Thursday, April 26, 2007
Through the Looking Glass
Have you ever felt like Alice, like you've fallen through the Looking Glass, and you're no longer in control of things anymore? I'm feeling like that right now. It's a good thing, but it's a little weird, like I'm being swept away by a current that I had not been aware of before stepping in.
Most of my friends know that I never finished college. My reasons for leaving school were valid, but it has still been one of my great regrets. OK, it's my ONLY great regret. So, while my friends were off getting their degrees, I was home making babies. And, much as I love them, babies make it real hard to get back into school.
But! Now my babies are growing up; my youngest is a teenager, and my oldest is nearly twenty. This is my opportunity. So, for the past year or so, I've been toying with the notion of going back to school. Weighing it. Pondering how to make it work.
Have I ever mentioned that, according to Meyers-Briggs, I'm an "intuitive" personality. Crudely put, that means my decision making progress tends to be, "make the decision immediately, figure out how to make it work afterwards." I'm not good at weighing and pondering. I'm better at "damn the torpedoes."
So, the other night, I finally damned the torpedoes. I decided that I was tired of weighing and pondering, and let's just make a decision. I'm going back to school, I'm going to get my BA, and if you don't like it, get out of my way.
I told this to my husband. His response: "OK." I told my mother. Her response was about the same. Ahhh, enthusiasm. I love having so many cheerleaders. My children, THEY think it's a great idea. I'm glad somebody does!
Oh, but making the decision and telling everybody was the easy bit. Now I gotta make it happen. I know what I want to major in: creative writing. I look around: the only school offering it is Morehead State University (my father's alma mater). They're only offering it as a minor, but, if I pick up professional writing (another minor) as well, that qualifies me for the baccalaureate degree.
OK, now's where we get into the Wonderland surrealism.
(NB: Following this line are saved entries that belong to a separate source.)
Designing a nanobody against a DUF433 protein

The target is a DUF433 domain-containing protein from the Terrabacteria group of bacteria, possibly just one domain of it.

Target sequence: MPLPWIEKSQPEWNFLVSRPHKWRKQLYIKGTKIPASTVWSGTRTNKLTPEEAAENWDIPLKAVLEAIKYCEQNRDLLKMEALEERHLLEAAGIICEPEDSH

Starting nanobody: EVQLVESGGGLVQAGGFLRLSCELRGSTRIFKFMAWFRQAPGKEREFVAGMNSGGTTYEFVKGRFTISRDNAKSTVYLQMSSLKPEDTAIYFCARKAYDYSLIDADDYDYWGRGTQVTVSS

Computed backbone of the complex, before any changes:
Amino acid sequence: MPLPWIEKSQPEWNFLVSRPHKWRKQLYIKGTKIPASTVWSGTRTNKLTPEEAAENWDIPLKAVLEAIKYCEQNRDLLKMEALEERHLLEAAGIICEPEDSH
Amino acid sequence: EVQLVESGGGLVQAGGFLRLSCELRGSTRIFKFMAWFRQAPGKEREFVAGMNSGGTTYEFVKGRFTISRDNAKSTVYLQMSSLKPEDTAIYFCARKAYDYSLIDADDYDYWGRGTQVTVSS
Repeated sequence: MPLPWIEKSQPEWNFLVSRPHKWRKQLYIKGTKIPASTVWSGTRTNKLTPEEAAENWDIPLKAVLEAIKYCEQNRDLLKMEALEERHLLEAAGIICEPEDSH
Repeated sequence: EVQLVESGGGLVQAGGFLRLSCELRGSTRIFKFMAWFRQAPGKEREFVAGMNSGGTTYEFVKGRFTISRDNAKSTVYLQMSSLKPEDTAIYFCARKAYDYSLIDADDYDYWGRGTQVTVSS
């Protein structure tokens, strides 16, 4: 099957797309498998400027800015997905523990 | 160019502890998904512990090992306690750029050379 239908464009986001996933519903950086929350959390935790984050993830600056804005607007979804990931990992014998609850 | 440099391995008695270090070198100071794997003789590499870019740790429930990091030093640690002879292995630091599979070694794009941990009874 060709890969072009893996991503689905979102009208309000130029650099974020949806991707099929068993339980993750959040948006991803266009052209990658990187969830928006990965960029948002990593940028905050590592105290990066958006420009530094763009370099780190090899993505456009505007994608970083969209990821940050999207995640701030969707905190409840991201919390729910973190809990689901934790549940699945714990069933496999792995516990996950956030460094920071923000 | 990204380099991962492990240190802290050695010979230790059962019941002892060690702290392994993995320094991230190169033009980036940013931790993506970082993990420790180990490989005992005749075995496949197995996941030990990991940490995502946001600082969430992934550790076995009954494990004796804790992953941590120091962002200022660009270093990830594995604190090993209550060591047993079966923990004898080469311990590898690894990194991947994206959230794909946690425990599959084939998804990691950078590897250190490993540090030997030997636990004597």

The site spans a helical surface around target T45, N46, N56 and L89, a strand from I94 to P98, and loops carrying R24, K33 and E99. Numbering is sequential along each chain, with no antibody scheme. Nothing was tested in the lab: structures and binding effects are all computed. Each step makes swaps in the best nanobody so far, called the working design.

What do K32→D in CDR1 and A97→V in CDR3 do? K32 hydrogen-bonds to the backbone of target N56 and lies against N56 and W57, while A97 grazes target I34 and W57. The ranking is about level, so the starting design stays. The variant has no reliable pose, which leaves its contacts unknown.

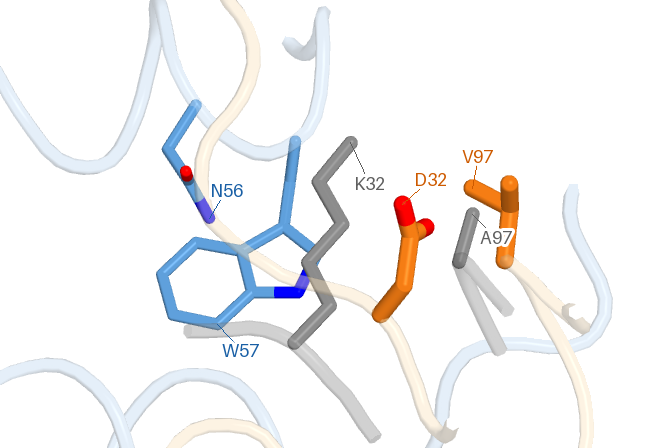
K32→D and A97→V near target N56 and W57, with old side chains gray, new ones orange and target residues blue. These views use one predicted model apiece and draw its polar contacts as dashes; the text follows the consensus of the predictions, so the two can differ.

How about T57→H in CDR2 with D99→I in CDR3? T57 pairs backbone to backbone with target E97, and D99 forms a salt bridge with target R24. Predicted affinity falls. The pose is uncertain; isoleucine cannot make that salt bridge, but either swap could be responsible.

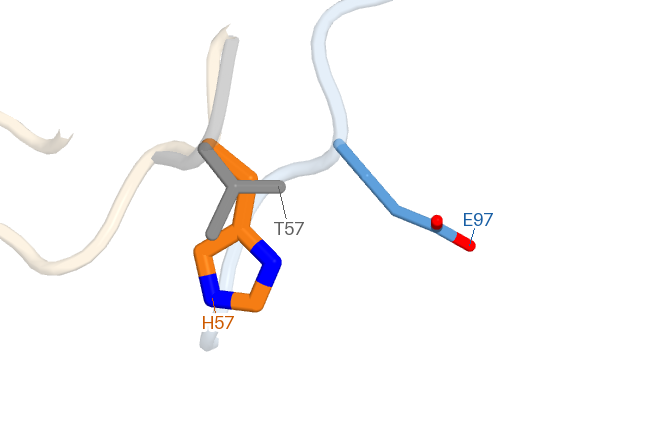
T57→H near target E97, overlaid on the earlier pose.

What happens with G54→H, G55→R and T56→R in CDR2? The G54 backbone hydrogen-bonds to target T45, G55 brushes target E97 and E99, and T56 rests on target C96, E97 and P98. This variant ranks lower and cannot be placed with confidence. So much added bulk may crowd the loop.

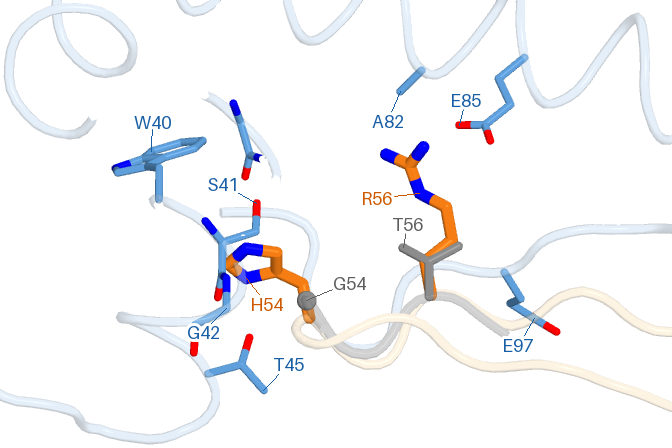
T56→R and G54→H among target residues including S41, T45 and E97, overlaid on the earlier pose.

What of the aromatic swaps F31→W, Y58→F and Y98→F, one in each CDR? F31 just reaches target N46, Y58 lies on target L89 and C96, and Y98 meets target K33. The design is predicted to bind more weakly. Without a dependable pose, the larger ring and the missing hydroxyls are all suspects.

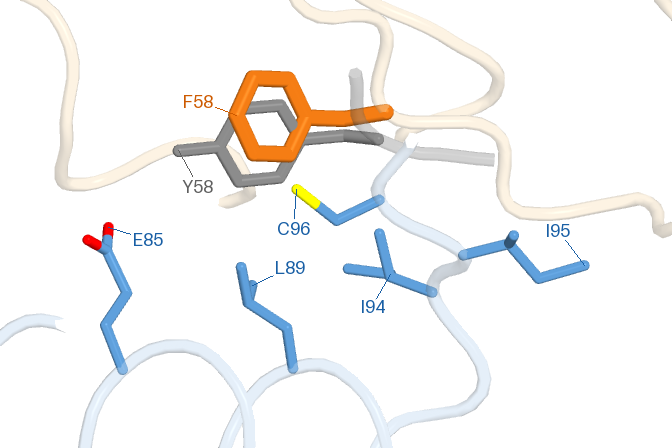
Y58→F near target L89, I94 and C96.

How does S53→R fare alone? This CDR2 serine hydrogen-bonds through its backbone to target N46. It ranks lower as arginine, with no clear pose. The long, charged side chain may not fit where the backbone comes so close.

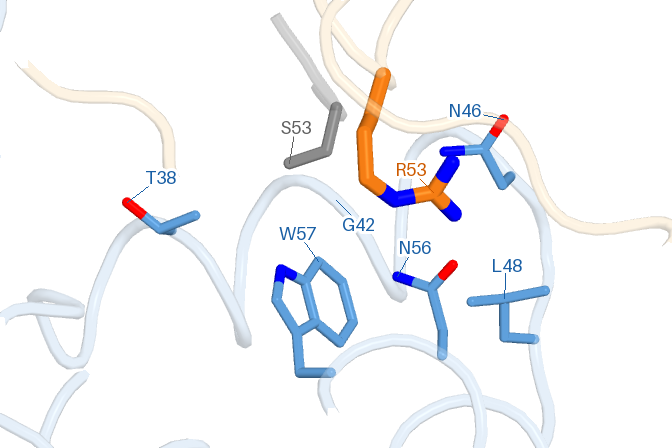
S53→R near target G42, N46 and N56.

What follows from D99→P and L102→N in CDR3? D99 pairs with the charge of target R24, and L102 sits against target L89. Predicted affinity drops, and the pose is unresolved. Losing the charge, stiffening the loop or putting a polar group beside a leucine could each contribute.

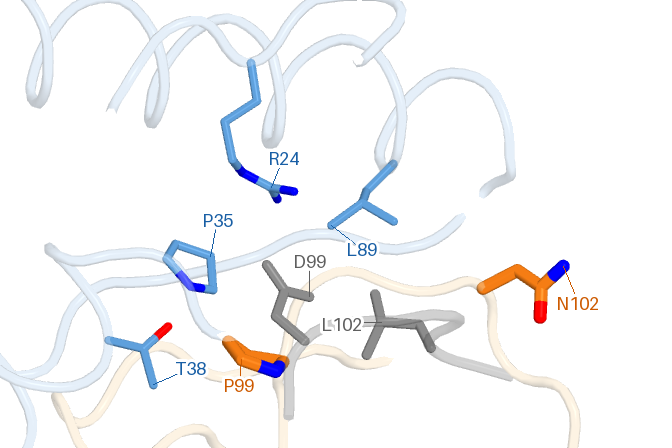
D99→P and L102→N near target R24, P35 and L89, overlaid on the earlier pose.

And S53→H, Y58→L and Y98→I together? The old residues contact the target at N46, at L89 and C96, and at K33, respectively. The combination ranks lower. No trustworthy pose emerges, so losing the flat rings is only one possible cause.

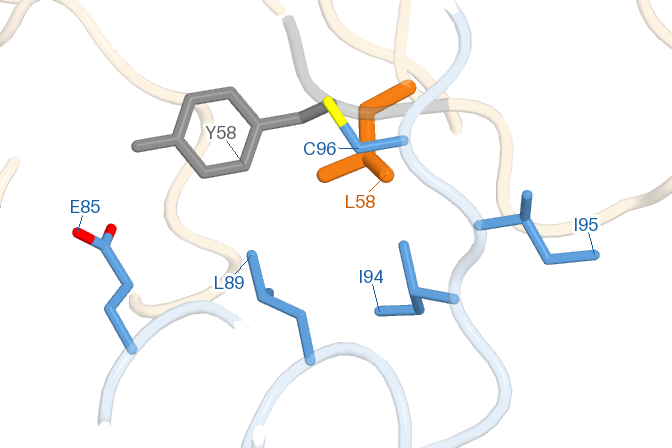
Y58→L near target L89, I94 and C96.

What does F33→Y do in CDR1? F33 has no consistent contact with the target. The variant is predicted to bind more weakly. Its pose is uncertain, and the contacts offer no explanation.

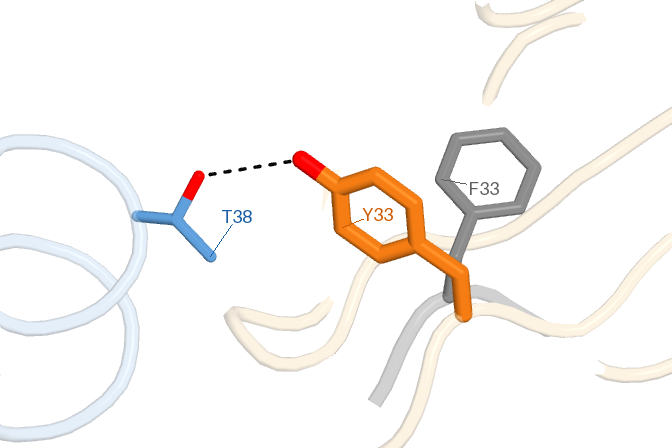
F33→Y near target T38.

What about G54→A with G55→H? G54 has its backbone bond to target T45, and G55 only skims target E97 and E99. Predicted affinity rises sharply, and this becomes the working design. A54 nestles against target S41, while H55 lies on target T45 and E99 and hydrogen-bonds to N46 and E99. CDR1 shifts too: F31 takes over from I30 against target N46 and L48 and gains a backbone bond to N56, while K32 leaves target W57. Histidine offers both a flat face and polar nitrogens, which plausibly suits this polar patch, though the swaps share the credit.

I thought that this next bit was going to really be painful. It's been twenty two years since the last time I stepped foot in a college classroom. I'm going to have to retest, do the SAT's or something painful, I'm going to have to retake my freshman core classes, it's gonna be ugly. AND! Morehead U is halfway across the state, and I'm not really up for moving, OR for commuting.
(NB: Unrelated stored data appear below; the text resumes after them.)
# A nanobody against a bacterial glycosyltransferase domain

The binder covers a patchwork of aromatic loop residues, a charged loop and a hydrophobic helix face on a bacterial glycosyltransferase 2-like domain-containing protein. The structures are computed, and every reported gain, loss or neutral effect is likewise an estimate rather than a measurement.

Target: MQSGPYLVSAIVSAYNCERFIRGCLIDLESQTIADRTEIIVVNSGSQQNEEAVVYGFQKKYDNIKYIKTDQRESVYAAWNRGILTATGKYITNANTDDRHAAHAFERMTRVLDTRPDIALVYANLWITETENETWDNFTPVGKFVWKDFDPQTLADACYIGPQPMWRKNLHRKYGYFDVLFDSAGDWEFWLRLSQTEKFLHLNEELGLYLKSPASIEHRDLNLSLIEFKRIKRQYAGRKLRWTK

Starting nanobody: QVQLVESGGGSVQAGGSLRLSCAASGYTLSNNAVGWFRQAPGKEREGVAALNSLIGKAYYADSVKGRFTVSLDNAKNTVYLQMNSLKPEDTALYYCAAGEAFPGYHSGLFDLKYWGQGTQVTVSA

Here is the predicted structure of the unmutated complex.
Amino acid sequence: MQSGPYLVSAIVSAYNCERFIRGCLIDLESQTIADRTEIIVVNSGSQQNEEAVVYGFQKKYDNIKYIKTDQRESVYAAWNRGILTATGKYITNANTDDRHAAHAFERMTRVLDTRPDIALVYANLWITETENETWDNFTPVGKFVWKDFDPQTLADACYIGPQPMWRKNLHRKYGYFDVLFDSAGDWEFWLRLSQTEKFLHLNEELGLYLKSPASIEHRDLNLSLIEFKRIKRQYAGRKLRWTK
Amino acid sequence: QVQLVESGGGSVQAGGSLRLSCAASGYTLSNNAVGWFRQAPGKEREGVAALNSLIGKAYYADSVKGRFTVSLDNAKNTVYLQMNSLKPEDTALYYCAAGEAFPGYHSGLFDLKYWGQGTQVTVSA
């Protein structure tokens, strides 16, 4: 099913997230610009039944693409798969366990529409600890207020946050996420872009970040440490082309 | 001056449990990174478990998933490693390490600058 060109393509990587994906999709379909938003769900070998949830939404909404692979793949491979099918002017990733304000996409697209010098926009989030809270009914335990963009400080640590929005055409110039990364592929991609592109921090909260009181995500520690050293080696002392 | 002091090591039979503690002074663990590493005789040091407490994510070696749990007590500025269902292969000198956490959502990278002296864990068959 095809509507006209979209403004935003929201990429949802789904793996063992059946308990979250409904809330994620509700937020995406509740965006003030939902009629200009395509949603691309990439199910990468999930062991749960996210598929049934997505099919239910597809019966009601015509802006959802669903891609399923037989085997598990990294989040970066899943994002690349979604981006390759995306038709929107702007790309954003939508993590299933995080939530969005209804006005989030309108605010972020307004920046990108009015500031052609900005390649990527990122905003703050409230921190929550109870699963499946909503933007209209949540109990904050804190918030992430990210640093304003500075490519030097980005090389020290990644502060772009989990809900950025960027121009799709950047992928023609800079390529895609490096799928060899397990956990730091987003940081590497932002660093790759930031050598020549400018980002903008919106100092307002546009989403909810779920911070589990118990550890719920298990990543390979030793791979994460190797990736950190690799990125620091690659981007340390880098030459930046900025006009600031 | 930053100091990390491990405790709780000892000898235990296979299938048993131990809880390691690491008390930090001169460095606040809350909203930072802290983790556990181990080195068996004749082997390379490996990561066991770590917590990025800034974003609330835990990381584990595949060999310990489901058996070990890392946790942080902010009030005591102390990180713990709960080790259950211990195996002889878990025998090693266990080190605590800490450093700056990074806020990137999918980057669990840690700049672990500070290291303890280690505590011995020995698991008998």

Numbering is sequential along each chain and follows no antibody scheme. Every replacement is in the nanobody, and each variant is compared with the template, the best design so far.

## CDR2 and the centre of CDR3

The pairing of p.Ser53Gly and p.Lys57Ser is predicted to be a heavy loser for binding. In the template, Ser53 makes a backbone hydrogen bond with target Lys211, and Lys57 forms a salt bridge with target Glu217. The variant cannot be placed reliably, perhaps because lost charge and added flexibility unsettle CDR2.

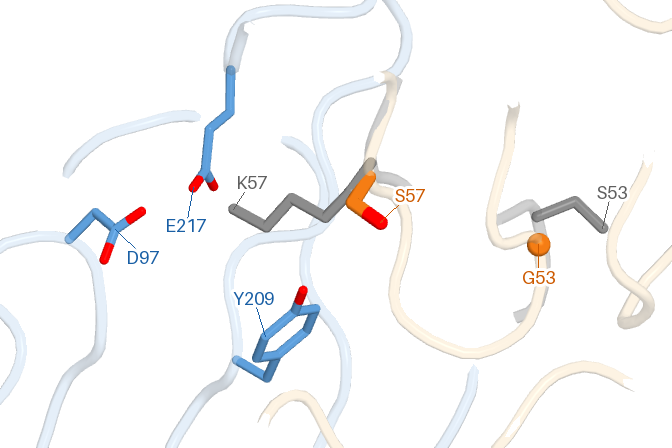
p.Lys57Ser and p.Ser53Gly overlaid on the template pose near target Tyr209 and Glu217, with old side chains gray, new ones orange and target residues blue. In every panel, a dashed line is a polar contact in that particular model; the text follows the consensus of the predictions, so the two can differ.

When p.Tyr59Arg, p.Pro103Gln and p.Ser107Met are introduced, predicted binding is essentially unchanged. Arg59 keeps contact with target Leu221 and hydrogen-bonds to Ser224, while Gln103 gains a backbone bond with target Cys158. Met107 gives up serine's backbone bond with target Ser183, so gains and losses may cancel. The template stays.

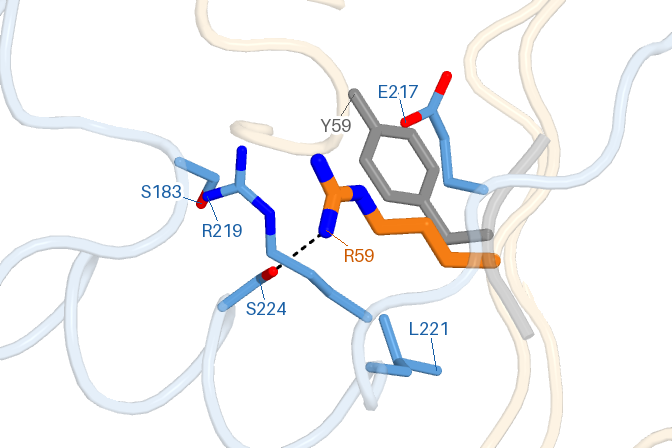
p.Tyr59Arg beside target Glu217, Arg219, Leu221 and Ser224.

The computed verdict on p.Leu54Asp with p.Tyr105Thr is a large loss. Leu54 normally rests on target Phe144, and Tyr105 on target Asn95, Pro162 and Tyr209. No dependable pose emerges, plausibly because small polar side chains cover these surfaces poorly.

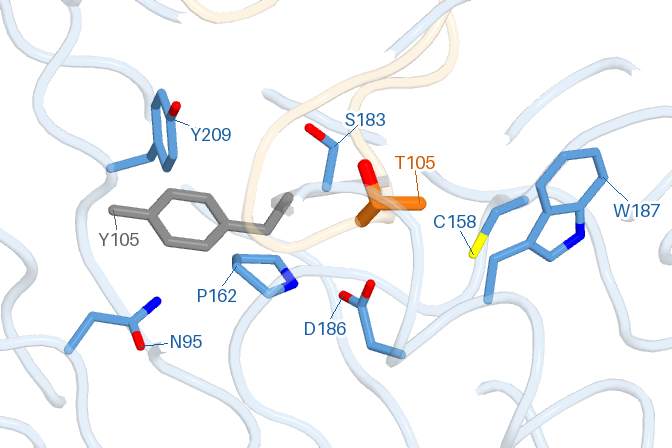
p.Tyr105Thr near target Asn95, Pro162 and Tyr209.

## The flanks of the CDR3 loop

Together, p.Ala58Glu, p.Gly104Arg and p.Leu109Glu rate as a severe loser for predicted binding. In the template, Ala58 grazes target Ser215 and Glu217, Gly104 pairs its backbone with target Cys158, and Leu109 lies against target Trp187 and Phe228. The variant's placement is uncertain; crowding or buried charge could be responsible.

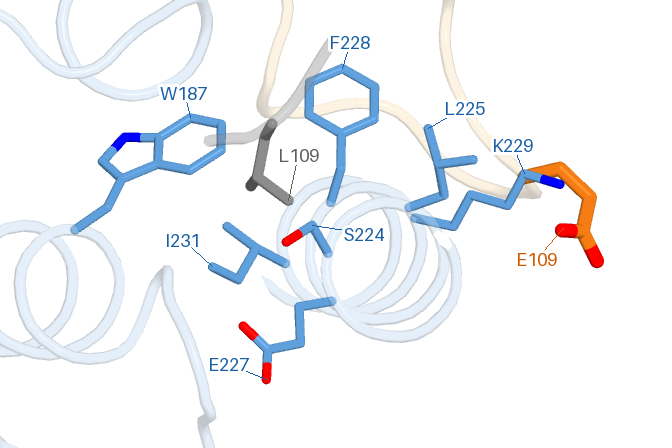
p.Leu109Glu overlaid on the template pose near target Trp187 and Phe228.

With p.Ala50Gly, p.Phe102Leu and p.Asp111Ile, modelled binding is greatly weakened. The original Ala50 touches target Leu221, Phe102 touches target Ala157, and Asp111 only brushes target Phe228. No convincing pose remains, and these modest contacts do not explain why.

So I start making calls this afternoon. And I couldn't be more wrong. I gotta fill out like half a ream of paperwork, granted. But ....
1) My 1984 ACT test scores will be accepted.
2) they can transfer all my old credits from 1984.
3) I qualify for about eight tons of financial aid
4) I qualify for all sorts of other things because I'm an old broad instead of a pimply kid
5) I can take at least the first two years of school without moving or commuting to the center of the state.
6) I might be able to do part of the last two years of school without moving or commuting to the center of the state.
7) I need to get on the paperwork this week, so I can qualify for a bit MORE financial aid.
Going back to school as a forty one year old is supposed to be harder than this, right?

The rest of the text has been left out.